The man was amazing - I truly was surprised by my own sadness at learning of his death. We all have stories about keeping the packaging of our iPods in a closet, for no good reason except that we didn't want to throw something so nice away. I travel with an iPhone and an iPod, and use a Mac at home. But let's keep it in perspective, okay? I could do all of this with other, less fun, less productive devices. And the world, at least as far as things that matter, hasn't really changed all that much. Or at least not nearly enough.

While we're at it, in the last five to ten years, and certainly over the last week, I've thought a lot about this book, one I read when it came out and that has almost immediately since lost all its relevance. It's called: Apple: The Inside Story of Intrigue, Egomania, and Business Blunders  and it's essentially about what Apple could have been ... but failed at.

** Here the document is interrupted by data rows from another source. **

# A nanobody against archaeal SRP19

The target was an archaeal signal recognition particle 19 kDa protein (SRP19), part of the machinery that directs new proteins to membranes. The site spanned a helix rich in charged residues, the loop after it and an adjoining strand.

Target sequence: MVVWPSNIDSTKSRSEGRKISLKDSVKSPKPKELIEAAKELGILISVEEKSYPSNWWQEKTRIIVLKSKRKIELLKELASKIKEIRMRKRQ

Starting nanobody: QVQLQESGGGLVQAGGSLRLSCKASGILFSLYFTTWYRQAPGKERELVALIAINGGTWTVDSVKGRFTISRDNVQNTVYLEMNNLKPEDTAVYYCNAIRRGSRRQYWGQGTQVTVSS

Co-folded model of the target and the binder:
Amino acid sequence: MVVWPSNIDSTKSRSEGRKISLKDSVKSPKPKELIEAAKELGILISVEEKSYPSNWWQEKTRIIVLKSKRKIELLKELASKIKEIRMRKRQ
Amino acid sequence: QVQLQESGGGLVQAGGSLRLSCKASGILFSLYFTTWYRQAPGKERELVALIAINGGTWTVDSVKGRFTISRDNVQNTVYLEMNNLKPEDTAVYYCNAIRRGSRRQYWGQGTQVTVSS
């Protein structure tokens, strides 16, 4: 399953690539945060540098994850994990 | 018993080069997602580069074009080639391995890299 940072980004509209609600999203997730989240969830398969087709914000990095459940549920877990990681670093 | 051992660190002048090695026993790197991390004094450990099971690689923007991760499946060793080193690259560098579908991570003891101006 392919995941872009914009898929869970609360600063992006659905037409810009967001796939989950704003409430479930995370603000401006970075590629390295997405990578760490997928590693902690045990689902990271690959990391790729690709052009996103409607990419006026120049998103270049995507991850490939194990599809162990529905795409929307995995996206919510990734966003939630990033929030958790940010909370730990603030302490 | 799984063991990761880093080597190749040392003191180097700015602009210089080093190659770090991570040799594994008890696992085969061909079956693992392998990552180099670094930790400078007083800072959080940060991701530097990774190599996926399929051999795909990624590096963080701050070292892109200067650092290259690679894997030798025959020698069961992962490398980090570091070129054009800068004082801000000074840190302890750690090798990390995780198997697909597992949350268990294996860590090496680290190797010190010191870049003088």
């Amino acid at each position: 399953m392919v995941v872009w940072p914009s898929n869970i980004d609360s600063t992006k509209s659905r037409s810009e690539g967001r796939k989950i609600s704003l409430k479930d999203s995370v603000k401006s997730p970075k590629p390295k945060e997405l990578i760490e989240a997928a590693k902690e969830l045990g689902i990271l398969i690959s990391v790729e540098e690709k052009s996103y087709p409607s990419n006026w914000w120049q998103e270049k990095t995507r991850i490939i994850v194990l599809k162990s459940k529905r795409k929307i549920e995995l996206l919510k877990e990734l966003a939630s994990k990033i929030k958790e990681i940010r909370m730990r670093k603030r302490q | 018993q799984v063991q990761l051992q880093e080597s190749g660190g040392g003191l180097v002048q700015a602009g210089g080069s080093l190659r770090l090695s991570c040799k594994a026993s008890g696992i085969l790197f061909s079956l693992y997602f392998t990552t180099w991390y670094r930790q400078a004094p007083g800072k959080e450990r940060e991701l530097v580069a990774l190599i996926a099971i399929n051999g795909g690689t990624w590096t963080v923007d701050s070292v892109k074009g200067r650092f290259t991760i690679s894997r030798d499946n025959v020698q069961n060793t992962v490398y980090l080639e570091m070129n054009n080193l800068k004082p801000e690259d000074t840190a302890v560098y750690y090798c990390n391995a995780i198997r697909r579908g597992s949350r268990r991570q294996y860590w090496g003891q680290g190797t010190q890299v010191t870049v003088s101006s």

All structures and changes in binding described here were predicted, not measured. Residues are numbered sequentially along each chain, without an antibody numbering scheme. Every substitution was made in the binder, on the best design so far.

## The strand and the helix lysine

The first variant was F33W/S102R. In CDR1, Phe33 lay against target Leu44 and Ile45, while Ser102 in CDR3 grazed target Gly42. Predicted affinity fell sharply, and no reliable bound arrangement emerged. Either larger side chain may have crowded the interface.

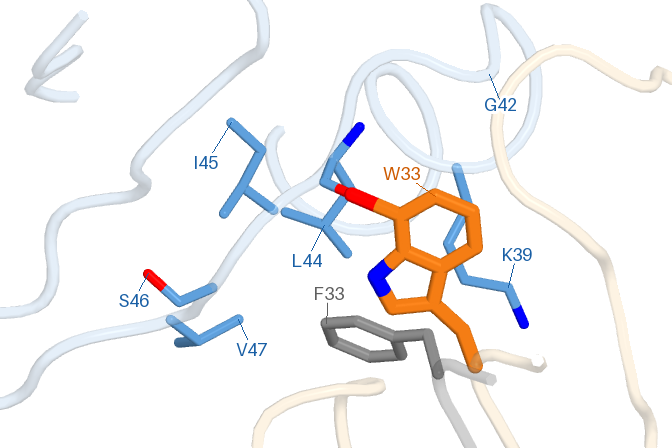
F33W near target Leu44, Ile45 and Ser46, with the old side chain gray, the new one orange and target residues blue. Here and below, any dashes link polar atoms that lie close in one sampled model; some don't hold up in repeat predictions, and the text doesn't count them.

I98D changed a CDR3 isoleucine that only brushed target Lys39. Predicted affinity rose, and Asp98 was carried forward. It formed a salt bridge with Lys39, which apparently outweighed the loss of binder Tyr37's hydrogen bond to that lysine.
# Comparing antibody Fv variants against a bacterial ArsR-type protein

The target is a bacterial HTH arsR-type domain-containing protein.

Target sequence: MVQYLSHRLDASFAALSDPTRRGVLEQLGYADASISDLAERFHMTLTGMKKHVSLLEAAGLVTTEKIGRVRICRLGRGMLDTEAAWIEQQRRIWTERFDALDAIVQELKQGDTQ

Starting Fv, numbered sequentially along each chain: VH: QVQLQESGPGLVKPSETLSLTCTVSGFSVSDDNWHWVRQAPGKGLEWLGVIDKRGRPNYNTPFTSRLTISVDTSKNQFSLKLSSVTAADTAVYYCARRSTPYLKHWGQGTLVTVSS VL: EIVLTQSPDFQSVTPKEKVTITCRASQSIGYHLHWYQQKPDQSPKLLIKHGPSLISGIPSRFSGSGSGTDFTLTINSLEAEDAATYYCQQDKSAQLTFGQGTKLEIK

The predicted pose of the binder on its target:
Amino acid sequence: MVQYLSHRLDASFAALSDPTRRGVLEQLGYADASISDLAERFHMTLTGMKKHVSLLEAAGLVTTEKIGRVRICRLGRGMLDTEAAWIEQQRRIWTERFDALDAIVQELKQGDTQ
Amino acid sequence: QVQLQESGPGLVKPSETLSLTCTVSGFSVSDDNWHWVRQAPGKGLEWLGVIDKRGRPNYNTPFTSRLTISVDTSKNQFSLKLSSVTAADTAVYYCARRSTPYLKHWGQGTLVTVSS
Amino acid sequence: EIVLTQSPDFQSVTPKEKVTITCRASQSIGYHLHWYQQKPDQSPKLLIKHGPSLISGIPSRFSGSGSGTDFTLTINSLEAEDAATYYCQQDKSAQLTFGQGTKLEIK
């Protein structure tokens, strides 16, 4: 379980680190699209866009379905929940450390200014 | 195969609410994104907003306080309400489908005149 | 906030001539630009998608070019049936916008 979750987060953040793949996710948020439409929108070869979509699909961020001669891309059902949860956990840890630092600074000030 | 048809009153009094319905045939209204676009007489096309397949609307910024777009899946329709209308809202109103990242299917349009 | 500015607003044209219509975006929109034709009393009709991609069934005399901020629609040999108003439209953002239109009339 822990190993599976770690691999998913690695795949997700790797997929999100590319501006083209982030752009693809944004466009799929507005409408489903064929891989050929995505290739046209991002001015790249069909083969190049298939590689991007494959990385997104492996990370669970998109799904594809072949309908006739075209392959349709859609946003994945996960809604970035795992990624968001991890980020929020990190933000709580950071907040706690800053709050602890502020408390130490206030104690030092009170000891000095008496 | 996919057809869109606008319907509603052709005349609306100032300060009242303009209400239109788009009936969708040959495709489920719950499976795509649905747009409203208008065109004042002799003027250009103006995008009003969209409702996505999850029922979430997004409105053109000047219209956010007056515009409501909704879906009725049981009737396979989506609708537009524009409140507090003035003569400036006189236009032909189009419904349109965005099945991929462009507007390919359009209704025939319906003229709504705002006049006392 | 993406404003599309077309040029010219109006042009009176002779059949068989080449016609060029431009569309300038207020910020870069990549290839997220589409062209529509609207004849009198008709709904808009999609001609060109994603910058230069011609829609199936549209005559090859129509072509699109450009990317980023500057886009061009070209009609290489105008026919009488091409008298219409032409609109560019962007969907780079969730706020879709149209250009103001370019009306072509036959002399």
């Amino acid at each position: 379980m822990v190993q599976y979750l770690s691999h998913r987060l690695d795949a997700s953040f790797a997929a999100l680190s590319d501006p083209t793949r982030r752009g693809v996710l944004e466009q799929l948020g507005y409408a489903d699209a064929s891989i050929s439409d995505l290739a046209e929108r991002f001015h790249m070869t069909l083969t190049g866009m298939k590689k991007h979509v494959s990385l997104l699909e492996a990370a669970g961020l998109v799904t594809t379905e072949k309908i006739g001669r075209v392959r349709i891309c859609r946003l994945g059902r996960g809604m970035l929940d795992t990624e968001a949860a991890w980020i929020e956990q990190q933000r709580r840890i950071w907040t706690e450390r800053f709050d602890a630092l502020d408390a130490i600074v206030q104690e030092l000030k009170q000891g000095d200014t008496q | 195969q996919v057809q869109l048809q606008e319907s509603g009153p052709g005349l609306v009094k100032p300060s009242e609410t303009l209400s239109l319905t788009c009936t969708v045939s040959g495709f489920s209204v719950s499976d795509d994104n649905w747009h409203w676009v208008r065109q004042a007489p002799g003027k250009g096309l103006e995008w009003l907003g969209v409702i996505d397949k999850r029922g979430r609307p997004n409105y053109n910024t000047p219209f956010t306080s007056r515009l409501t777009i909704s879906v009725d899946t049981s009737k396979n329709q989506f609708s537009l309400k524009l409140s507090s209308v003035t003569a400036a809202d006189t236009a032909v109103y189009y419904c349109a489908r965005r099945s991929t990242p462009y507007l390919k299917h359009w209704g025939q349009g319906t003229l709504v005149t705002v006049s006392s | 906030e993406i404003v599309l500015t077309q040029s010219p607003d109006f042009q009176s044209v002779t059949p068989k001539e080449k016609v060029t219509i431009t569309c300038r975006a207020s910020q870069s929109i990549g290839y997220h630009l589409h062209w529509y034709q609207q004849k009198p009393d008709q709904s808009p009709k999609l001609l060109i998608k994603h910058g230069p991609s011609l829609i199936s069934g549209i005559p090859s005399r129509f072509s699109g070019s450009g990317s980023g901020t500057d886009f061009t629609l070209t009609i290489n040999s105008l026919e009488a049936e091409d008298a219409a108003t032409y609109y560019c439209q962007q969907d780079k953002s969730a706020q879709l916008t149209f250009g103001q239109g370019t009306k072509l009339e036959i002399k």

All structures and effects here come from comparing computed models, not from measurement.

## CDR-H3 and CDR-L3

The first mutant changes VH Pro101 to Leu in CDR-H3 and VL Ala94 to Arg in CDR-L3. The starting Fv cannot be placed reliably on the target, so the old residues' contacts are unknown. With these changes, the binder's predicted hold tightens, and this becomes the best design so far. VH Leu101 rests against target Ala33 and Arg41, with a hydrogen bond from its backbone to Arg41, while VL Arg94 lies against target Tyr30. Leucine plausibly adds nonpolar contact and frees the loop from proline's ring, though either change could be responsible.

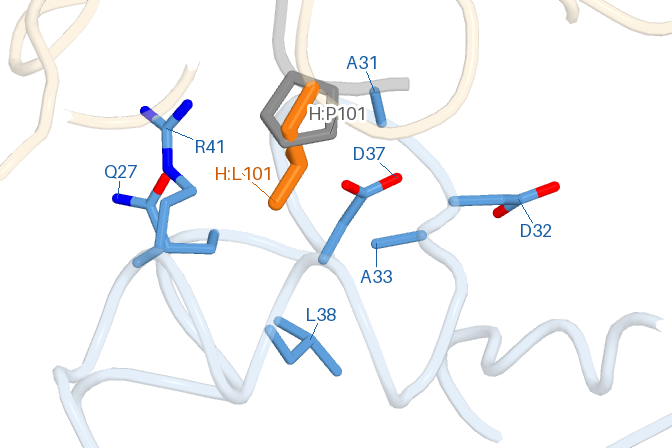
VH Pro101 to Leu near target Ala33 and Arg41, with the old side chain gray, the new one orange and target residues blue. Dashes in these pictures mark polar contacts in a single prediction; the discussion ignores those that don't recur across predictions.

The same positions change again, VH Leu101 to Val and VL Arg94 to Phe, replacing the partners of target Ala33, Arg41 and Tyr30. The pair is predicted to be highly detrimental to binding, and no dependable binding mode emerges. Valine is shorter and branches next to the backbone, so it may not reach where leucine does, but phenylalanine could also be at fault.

For those with short memories or (grrr) youth, it's easy to forget that just 10-12 years ago, Apple looked like a company on the wane, one that had missed plenty of opportunities and let Microsoft steal its thunder. There is a great story in there about the "portable laptop" Apple made, that they loaded so many functions and features onto that it was something like 35 pounds, and nicknamed "The Luggable."

Then came Steve Jobs' return and the company honestly never looked back.

It's probably still an interesting read - with 20/20 hindsight, of course. But it's also a good reminder that we should never rush to judgment. There's always time to recover from our mistakes (or at least, more time than it can often seem).